It is becoming an increasingly rare event in the dance world for a major company to live up to its own hype, and Crystal Pite’s Kidd Pivot had quite a bar set before opening night of The Tempest Replica at the Joyce. And – almost unbelievably – expectations were met. Ms Pite managed to craft a completely engrossing and almost entirely narrative piece, replete with awe-inducing partnering, scenic surprises, and unparalleled performative prowess from a staggeringly talented cast of seven.
Ms Pite’s newest piece is a retelling of Shakespeare’s The Tempest, and it – like much of her work – is a mix of movement, text, and visual design. Throughout the first half of the piece (which runs without an intermission), it is clear that Eric Beauchesne’s Prospero is the storyteller in charge; all other characters (the “replicas”) are clothed entirely in white, all but Sandra Marín Garcia’s Ariel wearing white, face-covering helmets that look as if they belong on professional fencers. Beauchesne asks Garcia for a storm, and Garcia – in the single best moment of the piece – plucks the paper sailboat from his hand, crumples it, and shoves it into her mouth. Instantly, a thunderclap is heard and the stage is transformed to a very believable thunderstorm. Jay Gower Taylor’s set design and Robert Songergaard’s lighting design managed to produce thunder, lightning, wind, and even “rain” – clever gobos and projections.
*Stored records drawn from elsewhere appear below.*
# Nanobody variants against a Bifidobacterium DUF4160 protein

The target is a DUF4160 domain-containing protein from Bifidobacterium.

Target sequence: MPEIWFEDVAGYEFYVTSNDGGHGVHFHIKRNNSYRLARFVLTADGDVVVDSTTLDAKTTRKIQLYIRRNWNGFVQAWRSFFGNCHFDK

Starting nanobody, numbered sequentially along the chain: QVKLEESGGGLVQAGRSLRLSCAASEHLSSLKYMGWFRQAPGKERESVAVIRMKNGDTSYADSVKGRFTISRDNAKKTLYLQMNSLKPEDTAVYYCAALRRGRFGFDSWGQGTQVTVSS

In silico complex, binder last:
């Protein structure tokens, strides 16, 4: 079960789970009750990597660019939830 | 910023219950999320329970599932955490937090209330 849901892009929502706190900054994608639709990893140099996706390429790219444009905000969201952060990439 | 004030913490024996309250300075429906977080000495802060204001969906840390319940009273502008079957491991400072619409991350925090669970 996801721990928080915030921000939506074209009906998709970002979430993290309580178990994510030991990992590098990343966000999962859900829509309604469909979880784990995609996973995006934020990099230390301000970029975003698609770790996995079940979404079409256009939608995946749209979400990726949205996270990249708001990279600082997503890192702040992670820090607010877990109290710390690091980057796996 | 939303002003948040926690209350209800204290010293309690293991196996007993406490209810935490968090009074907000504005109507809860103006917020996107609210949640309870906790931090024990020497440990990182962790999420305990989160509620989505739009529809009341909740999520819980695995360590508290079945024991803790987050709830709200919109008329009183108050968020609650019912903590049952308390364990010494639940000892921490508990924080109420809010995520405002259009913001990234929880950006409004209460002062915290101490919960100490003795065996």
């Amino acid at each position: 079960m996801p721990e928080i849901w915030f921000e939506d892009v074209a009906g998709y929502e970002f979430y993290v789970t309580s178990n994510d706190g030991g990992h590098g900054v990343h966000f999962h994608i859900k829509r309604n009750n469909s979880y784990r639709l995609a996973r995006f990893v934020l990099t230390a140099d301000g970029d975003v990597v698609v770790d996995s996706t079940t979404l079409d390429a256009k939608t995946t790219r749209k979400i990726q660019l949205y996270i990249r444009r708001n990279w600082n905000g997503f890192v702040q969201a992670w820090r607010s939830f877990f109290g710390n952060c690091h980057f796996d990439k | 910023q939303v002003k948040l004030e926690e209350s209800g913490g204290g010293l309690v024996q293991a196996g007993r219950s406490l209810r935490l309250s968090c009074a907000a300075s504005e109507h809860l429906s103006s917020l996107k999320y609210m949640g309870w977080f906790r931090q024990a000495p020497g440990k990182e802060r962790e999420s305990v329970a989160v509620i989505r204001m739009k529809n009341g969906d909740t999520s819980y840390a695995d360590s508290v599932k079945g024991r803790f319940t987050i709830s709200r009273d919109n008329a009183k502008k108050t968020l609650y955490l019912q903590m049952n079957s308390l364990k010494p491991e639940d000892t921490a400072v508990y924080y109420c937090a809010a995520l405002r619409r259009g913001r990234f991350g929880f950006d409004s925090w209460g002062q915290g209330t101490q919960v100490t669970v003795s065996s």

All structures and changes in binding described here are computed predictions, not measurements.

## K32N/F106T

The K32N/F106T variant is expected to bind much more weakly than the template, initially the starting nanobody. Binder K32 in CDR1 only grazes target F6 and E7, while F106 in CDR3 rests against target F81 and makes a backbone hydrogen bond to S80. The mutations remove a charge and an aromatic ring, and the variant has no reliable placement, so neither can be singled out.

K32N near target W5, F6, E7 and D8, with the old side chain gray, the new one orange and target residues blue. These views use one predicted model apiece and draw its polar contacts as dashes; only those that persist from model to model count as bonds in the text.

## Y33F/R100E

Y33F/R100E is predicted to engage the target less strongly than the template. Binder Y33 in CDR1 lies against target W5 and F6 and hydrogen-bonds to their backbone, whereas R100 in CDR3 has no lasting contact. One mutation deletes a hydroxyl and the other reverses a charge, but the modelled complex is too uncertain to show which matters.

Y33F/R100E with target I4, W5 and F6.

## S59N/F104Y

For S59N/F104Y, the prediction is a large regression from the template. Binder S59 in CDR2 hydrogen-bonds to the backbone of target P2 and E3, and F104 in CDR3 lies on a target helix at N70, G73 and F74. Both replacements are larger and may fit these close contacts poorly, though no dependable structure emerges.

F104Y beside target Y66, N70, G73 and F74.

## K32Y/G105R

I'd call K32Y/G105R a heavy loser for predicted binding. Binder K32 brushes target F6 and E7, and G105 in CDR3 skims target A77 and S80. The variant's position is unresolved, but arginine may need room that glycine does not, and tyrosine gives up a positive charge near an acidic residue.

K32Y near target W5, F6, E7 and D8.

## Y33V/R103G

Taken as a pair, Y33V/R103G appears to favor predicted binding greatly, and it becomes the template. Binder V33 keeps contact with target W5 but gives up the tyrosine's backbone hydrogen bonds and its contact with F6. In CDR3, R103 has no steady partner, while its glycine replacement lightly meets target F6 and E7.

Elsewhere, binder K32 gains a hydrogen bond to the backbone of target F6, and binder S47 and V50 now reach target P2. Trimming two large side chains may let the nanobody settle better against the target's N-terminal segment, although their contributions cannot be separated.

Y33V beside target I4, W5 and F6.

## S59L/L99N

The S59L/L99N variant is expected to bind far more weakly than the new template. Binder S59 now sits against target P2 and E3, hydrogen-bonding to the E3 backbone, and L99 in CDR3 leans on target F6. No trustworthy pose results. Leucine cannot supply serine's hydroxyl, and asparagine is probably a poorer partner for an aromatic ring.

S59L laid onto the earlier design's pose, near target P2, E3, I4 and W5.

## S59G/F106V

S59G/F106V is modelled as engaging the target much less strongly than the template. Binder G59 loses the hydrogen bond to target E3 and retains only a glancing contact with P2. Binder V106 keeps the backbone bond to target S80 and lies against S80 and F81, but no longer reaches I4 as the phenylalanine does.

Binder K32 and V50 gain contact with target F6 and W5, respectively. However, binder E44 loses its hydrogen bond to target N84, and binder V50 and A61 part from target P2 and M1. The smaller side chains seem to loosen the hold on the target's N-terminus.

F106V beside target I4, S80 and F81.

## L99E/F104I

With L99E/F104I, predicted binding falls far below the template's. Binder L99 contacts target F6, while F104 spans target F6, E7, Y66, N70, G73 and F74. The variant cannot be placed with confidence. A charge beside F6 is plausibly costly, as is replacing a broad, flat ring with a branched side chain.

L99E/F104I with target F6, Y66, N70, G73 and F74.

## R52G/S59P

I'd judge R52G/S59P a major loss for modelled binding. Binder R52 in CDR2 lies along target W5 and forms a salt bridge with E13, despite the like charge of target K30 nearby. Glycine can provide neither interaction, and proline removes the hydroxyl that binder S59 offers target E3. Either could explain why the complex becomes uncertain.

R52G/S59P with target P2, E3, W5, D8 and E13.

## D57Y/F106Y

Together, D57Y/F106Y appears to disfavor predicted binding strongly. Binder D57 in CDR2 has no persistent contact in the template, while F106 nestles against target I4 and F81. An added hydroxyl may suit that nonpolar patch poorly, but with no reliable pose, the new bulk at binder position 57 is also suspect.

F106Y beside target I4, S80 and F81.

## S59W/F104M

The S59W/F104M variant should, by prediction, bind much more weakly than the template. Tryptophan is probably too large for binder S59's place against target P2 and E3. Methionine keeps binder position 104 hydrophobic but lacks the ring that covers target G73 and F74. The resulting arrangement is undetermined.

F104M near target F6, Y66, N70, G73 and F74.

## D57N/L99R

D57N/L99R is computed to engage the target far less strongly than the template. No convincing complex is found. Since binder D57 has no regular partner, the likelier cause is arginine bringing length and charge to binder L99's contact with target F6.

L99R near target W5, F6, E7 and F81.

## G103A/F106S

As Beauchesne commandeers the other characters around the stage, a very dense narrative unfolds. But while such a commitment to sequence and character might prove detrimental in another choreographer’s hands, Pite succeeds by quickly introducing themes of revenge and obsession and then carefully developing them. The narrative becomes trickier to follow, yes, but the audience is instead treated to wonderfully syncopated movement and sublime partnering. It’s a fair trade.
I have only two complaints with this work: first, each of the character’s movement seems too similar. Each phrase is thickly populated, but the dynamic that Ms Pite adopts – an asymmetrical walk, an abundance of attitude-ish barrel turns – at first seems inventive but later repetitive. It becomes difficult to tell the characters apart by their movement alone; much of the movement vocabulary remains the same from character to character, with only their costumes to differentiate them. Audience members seemed to have a hard time keeping track of the male characters, especially: anger, explosive energy, and those beautiful barrel turns permeated every solo.